## Source records
>>>
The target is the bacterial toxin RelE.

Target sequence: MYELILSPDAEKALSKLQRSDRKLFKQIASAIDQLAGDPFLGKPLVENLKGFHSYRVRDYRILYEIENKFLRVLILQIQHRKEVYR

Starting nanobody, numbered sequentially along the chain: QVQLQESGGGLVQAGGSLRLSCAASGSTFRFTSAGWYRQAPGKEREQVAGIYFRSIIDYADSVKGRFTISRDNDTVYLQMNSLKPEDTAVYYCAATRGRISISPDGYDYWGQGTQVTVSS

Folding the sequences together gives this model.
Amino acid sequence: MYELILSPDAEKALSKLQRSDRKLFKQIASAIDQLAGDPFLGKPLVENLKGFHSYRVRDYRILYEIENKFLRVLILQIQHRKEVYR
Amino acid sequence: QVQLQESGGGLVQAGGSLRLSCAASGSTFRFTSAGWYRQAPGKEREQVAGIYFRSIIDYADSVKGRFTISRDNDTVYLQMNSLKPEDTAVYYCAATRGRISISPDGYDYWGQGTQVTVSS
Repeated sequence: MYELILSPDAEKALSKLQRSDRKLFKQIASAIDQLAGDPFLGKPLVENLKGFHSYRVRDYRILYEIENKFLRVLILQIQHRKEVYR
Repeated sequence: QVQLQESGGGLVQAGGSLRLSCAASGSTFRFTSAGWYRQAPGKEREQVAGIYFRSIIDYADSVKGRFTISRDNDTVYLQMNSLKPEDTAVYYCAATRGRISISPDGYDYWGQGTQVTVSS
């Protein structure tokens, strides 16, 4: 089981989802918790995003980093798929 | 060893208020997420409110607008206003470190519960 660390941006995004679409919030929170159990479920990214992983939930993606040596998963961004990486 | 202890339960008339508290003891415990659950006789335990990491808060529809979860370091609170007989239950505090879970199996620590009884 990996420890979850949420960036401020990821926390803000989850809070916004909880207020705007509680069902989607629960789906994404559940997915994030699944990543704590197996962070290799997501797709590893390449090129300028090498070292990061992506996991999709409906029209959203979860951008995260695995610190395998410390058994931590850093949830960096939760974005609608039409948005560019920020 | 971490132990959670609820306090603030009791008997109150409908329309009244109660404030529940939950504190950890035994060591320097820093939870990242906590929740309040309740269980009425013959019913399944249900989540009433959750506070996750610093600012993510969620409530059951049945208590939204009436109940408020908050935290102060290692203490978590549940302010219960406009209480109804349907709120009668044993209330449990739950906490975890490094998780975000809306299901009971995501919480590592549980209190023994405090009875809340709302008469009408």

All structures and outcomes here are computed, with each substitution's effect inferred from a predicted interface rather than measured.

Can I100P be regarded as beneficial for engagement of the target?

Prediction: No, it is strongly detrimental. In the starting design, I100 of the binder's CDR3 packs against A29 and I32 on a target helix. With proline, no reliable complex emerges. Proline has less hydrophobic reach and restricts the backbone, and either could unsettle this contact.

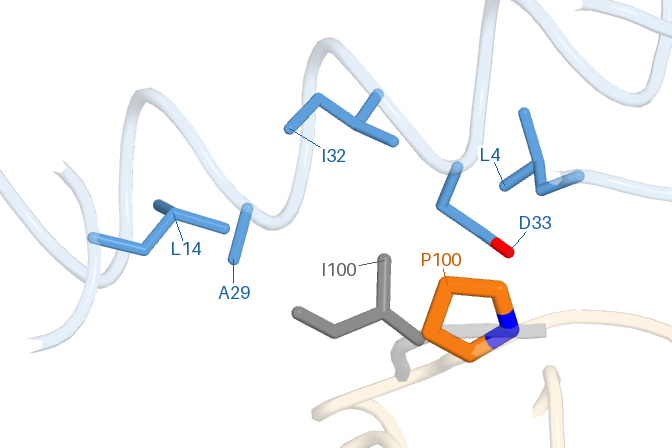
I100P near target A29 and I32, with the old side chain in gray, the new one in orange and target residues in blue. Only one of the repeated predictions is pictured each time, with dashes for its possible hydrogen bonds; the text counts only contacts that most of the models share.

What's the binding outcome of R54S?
<<<
>>>
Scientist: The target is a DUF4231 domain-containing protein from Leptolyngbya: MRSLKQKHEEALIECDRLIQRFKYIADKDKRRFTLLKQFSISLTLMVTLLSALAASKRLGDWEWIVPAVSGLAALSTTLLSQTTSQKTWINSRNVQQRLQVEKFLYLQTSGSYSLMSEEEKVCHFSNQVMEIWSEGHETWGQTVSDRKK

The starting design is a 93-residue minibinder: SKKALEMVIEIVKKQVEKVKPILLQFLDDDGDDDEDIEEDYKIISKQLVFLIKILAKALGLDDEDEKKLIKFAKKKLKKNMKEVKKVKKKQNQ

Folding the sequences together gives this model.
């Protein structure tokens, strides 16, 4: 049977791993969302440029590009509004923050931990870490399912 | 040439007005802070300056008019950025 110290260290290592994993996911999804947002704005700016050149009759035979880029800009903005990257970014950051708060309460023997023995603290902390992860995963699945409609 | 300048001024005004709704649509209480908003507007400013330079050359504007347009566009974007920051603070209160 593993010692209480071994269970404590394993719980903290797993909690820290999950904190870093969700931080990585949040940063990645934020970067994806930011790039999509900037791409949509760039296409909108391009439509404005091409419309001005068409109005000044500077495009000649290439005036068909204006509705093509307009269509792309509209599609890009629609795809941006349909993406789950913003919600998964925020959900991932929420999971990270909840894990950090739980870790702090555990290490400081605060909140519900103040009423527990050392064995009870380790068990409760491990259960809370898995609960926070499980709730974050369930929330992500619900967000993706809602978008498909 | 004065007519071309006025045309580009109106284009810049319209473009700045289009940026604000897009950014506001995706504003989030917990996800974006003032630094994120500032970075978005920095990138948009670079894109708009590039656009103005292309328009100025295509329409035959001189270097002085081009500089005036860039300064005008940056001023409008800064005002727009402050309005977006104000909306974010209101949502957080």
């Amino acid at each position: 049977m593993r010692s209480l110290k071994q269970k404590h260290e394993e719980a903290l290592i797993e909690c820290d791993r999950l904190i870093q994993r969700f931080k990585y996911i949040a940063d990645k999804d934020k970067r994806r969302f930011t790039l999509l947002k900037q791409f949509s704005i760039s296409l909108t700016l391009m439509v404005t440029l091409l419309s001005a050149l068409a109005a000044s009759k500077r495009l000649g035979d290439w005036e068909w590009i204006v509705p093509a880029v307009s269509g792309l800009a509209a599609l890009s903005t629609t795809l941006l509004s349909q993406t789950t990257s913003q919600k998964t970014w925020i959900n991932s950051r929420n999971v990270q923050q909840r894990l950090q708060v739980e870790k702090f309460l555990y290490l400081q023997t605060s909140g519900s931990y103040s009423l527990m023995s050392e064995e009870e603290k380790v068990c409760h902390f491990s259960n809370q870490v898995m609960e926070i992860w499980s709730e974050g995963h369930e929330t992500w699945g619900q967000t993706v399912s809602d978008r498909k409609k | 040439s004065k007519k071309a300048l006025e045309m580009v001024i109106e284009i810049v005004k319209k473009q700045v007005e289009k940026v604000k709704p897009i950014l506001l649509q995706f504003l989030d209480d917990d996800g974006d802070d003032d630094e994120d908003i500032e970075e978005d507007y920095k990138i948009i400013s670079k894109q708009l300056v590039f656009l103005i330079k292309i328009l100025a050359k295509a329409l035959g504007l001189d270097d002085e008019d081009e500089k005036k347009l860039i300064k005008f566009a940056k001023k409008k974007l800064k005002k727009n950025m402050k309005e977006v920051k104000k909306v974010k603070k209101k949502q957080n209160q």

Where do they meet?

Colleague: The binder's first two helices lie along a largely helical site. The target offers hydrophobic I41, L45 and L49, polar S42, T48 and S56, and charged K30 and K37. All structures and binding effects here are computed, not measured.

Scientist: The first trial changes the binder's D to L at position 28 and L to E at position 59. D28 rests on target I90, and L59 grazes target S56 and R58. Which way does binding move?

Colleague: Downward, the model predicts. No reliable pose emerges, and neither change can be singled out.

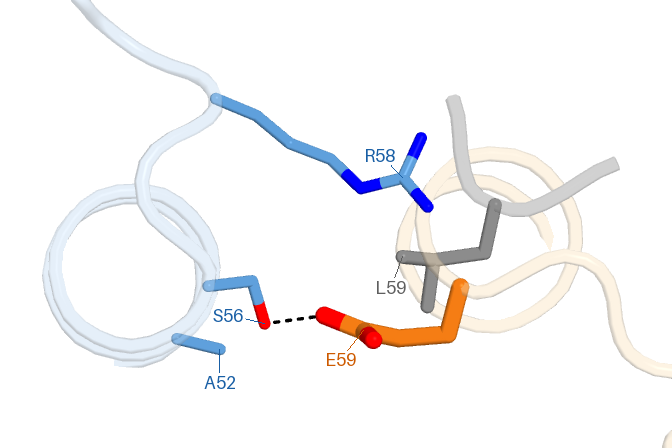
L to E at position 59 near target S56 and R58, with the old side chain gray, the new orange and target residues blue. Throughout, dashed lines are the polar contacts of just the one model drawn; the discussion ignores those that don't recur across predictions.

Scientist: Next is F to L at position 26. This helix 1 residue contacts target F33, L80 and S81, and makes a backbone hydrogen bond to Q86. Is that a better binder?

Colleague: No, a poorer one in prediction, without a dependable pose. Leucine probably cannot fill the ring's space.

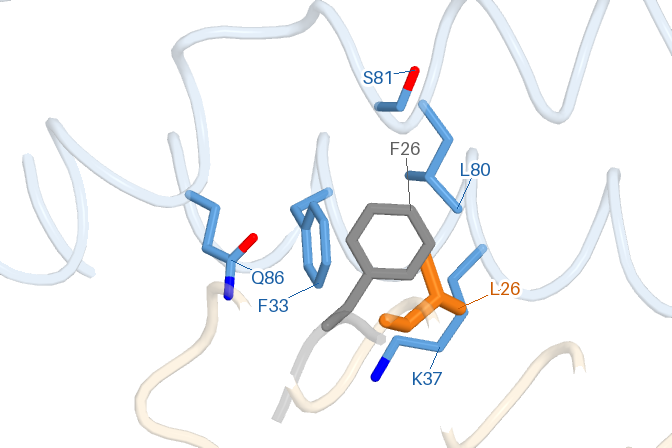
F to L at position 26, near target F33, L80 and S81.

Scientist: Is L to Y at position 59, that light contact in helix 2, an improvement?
<<<
>>>
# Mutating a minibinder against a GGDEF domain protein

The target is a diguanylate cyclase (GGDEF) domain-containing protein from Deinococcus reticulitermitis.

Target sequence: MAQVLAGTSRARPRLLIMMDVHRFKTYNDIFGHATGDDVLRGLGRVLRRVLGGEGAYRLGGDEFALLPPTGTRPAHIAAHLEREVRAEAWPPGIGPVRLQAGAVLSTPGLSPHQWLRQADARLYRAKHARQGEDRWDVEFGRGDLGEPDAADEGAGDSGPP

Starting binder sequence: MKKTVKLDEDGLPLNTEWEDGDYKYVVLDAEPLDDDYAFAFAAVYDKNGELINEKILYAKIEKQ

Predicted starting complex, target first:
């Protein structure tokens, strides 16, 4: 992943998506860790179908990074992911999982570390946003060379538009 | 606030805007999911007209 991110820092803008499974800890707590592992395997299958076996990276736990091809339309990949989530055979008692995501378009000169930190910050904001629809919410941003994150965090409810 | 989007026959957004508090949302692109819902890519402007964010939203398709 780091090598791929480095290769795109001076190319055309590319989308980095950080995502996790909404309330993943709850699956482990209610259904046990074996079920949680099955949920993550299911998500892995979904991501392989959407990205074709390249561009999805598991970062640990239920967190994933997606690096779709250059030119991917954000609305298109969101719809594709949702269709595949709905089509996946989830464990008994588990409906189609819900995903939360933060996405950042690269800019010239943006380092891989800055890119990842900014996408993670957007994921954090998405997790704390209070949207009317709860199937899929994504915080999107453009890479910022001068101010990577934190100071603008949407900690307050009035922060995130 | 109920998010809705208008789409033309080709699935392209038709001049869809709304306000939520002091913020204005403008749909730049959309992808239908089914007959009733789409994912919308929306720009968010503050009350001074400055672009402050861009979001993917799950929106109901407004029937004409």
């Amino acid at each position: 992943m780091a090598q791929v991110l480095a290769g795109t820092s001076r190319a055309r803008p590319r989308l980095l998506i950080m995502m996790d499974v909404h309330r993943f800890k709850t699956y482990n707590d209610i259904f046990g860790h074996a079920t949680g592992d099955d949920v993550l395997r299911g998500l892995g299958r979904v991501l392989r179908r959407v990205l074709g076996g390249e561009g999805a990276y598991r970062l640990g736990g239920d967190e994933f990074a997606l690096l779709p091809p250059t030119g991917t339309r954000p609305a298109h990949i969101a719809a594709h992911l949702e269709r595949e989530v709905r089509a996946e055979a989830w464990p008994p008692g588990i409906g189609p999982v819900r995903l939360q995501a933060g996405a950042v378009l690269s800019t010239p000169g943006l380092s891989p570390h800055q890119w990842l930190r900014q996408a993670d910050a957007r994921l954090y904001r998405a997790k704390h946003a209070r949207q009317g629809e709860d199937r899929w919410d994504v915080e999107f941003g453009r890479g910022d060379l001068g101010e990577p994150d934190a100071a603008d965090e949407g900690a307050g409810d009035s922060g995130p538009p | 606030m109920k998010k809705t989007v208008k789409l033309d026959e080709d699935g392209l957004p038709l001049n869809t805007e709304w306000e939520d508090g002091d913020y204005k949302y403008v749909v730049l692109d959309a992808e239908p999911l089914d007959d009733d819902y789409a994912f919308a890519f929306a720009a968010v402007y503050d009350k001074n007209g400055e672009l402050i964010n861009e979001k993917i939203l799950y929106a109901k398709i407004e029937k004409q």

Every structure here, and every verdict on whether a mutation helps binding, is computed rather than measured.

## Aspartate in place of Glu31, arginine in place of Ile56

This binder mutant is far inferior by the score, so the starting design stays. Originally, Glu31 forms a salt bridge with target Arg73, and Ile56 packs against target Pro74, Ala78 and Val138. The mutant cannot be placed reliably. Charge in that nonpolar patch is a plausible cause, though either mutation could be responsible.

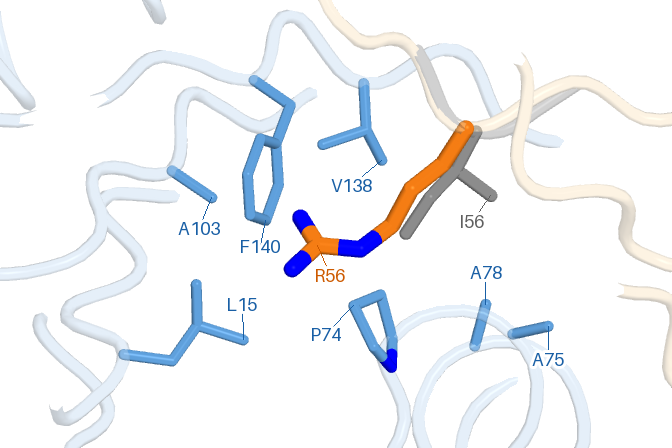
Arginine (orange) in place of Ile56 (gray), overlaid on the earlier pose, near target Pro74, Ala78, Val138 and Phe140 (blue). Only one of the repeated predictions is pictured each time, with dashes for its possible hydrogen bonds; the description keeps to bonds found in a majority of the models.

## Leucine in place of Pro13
<<<
## ASSIGNMENT
Within the data above, repeat exactly the lines from the one bearing "Where do they meet?" through the one bearing "Scientist: Is L". Include no pictures and nothing else.

## RESPONSE AREA
Where do they meet?

Colleague: The binder's first two helices lie along a largely helical site. The target offers hydrophobic I41, L45 and L49, polar S42, T48 and S56, and charged K30 and K37. All structures and binding effects here are computed, not measured.

Scientist: The first trial changes the binder's D to L at position 28 and L to E at position 59. D28 rests on target I90, and L59 grazes target S56 and R58. Which way does binding move?

Colleague: Downward, the model predicts. No reliable pose emerges, and neither change can be singled out.

L to E at position 59 near target S56 and R58, with the old side chain gray, the new orange and target residues blue. Throughout, dashed lines are the polar contacts of just the one model drawn; the discussion ignores those that don't recur across predictions.

Scientist: Next is F to L at position 26. This helix 1 residue contacts target F33, L80 and S81, and makes a backbone hydrogen bond to Q86. Is that a better binder?

Colleague: No, a poorer one in prediction, without a dependable pose. Leucine probably cannot fill the ring's space.

F to L at position 26, near target F33, L80 and S81.

Scientist: Is L to Y at position 59, that light contact in helix 2, an improvement?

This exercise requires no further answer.